(Records from a dataset)
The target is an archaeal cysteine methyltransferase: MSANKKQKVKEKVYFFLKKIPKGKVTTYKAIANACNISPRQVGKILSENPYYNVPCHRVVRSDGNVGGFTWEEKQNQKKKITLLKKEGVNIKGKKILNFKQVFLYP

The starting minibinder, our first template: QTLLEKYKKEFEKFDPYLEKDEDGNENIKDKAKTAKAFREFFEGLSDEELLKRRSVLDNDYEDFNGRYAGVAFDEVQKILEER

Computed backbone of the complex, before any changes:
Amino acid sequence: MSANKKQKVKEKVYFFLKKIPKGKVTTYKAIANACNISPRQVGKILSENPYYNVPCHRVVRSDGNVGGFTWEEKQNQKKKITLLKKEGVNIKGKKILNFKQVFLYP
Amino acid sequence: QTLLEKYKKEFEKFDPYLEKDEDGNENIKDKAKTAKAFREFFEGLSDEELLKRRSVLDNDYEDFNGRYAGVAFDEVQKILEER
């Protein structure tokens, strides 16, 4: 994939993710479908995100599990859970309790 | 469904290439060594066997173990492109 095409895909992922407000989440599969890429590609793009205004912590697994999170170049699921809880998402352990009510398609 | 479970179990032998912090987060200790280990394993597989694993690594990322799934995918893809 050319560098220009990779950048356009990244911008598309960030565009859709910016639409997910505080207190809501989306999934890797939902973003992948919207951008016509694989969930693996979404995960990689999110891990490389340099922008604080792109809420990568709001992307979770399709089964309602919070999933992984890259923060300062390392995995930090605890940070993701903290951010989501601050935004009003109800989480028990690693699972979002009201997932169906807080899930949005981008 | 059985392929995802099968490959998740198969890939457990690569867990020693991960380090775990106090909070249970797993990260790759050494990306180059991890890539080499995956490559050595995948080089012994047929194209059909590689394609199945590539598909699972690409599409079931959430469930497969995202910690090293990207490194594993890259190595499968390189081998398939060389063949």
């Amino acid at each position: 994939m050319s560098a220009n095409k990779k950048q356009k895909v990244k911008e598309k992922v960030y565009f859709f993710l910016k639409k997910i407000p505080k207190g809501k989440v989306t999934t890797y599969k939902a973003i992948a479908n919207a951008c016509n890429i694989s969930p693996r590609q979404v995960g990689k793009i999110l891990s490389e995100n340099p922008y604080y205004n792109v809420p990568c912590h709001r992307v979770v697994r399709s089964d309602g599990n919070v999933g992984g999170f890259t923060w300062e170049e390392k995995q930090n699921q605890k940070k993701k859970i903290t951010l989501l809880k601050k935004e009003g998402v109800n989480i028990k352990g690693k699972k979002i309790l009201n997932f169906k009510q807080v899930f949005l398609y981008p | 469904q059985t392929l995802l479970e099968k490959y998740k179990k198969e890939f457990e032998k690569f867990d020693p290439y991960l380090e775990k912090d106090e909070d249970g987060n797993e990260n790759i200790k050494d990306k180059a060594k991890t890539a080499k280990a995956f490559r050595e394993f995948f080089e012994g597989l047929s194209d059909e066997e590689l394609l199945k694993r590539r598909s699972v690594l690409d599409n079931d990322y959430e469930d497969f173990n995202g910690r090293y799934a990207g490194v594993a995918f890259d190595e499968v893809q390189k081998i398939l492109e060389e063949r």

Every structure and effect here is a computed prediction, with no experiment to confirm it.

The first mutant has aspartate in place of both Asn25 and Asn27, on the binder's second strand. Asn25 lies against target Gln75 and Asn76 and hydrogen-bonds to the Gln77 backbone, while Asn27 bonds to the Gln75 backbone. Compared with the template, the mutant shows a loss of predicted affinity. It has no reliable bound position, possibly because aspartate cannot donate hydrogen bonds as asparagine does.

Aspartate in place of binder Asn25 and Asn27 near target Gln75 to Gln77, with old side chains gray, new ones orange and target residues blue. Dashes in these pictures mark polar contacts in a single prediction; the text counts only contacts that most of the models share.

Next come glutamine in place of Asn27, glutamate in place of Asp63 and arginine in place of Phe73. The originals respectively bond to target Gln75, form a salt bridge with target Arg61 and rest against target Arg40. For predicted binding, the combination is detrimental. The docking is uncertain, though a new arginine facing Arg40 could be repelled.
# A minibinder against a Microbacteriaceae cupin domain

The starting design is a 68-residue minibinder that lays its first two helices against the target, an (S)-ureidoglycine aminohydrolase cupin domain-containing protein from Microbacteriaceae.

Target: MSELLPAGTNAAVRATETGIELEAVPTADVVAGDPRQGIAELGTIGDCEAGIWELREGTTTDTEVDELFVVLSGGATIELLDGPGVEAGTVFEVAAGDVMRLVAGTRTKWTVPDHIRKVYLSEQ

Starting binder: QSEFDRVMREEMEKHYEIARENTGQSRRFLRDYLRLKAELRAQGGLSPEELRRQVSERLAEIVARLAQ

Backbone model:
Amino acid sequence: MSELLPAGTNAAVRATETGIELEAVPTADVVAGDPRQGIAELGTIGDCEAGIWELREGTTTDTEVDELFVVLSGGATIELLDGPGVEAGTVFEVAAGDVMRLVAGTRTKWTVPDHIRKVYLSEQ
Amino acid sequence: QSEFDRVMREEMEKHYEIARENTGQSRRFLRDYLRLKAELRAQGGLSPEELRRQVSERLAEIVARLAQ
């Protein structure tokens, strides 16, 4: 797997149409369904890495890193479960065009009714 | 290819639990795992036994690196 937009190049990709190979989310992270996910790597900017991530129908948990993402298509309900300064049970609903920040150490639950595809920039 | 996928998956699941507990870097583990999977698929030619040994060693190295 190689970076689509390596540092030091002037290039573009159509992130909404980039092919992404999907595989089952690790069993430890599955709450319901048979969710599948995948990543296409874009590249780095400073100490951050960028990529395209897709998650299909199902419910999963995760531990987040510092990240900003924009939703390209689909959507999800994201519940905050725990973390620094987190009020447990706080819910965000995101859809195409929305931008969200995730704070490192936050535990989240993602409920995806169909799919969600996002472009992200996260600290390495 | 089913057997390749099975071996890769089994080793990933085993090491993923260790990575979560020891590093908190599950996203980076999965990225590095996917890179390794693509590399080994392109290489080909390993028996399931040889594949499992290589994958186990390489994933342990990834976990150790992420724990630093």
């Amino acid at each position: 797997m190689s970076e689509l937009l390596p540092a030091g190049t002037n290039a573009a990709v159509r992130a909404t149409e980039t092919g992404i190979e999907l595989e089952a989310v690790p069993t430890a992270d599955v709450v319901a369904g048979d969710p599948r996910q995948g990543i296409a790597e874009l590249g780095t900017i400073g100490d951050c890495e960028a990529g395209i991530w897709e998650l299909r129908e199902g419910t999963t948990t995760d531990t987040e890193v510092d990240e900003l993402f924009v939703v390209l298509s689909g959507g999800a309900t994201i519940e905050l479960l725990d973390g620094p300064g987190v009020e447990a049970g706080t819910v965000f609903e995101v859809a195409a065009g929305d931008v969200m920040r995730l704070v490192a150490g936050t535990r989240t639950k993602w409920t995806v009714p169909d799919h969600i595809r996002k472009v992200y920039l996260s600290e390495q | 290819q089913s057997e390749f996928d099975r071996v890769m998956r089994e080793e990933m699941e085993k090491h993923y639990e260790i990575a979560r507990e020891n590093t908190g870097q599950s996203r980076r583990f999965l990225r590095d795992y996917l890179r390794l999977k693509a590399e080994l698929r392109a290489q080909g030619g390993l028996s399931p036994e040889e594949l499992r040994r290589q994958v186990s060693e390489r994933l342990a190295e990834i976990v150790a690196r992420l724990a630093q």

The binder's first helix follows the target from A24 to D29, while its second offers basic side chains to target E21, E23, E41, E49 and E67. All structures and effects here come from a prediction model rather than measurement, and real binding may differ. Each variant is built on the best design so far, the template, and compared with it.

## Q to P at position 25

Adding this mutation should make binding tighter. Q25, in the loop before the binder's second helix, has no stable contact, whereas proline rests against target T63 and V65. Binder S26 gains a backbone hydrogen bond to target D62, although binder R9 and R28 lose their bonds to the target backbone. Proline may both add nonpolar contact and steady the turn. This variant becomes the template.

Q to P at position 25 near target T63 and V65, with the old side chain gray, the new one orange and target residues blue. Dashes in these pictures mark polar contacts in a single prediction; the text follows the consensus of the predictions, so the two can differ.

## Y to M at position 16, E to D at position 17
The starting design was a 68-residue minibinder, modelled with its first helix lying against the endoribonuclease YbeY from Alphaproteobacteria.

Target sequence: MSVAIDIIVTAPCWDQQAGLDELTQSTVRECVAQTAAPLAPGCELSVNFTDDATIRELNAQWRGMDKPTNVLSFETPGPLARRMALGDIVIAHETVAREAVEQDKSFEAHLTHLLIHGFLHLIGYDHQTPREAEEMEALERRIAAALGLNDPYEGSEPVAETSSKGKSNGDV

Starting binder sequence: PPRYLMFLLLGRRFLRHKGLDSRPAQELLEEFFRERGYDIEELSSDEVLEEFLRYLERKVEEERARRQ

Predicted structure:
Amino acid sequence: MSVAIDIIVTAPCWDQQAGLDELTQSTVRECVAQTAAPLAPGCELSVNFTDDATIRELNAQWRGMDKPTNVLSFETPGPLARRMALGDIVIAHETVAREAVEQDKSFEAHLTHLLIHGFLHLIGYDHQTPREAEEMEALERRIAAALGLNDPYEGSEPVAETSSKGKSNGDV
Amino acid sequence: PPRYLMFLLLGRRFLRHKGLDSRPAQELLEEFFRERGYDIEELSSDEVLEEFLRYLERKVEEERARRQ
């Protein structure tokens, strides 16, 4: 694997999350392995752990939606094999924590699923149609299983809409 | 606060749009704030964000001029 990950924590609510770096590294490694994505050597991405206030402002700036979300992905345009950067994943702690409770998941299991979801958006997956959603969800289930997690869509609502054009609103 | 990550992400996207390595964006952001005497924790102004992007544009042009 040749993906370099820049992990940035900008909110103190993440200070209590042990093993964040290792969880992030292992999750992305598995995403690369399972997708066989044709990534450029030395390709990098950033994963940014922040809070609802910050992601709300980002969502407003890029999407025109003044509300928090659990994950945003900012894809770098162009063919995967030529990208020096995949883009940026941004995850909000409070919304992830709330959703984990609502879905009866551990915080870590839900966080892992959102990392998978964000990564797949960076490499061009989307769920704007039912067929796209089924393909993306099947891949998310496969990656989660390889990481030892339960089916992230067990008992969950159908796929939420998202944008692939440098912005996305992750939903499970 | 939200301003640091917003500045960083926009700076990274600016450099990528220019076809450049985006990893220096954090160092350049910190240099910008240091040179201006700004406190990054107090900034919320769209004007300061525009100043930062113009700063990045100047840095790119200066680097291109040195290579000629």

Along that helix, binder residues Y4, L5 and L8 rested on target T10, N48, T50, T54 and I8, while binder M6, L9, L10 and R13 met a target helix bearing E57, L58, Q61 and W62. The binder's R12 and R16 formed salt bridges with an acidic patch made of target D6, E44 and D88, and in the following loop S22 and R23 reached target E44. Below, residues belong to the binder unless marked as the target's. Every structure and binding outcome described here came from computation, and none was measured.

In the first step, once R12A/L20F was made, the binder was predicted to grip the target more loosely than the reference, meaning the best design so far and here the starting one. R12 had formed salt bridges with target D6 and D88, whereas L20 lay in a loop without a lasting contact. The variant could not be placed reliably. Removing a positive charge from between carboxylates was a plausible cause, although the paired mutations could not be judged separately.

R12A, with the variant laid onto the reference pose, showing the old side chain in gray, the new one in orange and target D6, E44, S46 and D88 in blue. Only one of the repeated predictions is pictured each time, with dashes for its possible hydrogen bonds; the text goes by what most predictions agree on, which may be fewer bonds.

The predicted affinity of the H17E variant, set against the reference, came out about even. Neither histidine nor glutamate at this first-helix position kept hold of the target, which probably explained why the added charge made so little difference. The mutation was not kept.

# Task item
The answer must be all the lines above that hold the word "Microbacteriaceae".

# Output of the exercise
# A minibinder against a Microbacteriaceae cupin domain
The starting design is a 68-residue minibinder that lays its first two helices against the target, an (S)-ureidoglycine aminohydrolase cupin domain-containing protein from Microbacteriaceae.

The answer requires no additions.